Analysis: An Israel-Turkey-Hamas rapprochement?

The long-awaited approval of the natural gas deal by the Israeli government has the potential of turning Israel into a major energy exporter and therefore into a different kind of geopolitical player. This change is already being felt vis-à-vis a former regional ally-turned-challenger: Turkey.

 

In September 2014, the owners of the Leviathan gas field (Noble Energy and the Delek Group) signed an agreement with Jordan’s national electric company (NEPCO) for the export of 45 BCM (billion cubic meters) of natural gas over 15 years. In June 2015, Noble Energy and Delek signed a letter of intent with British Gas to provide 105 BCM of natural gas to the British Gas LNG (liquefied natural gas) plant in Idku, Egypt, for 15 years.

 

Turkey, too, is interested in Israel’s natural gas.
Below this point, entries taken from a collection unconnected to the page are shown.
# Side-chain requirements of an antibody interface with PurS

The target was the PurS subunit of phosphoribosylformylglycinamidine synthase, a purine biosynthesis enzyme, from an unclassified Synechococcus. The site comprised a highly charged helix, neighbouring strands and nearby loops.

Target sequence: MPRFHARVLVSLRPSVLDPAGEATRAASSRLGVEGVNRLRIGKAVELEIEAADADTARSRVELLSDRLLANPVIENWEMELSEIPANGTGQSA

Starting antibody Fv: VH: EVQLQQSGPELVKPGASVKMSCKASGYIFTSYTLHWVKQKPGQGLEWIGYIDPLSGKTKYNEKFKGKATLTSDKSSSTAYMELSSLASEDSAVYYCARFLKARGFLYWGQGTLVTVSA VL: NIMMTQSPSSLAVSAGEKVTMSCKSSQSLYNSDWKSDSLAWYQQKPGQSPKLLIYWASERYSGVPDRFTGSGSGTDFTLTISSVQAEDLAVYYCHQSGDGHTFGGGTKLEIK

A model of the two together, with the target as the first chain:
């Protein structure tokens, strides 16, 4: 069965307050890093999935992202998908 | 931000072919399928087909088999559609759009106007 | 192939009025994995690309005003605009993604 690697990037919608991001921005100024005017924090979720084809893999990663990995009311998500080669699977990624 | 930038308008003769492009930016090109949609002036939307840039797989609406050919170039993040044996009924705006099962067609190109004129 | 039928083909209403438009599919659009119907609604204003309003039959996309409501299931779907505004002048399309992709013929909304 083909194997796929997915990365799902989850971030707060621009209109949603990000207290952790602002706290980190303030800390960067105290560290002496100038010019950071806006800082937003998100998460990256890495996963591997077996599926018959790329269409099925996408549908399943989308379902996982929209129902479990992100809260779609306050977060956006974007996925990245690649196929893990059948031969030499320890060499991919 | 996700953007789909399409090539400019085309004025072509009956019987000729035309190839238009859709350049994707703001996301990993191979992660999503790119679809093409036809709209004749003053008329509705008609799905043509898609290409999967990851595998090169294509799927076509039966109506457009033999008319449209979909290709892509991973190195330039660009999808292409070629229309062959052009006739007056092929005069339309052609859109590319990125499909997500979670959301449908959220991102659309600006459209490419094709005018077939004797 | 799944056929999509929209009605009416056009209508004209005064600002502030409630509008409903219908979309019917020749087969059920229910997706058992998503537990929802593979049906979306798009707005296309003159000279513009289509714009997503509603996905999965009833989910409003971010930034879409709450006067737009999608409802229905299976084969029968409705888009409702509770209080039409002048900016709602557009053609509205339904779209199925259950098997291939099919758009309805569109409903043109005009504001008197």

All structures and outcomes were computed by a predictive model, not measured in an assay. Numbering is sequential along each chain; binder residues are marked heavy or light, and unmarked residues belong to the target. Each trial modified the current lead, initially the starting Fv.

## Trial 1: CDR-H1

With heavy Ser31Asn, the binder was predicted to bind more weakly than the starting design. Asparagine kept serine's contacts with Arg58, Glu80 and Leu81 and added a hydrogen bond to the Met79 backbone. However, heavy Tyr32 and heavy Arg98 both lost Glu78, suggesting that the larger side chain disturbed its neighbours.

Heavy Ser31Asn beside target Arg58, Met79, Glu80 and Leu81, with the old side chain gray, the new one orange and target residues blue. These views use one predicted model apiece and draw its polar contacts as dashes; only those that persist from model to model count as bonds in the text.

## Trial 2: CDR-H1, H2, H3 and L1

The CEO of the Turkish energy company Turcas, Batu Aksoy, recently declared: “We can still create a win-win opportunity here. There are large quantities of gas there [in Israel], and they [the Israelis] want to supply gas to Egypt and Turkey.” Turcas added that “if they [the Israelis] supply Turkey with 8-10 BCM a year and sign a 20-year gas agreement, this will meet Turkey’s needs.” In other words, Israel can meet Turkey’s natural gas needs, and Turkey sounds interested in becoming a major customer.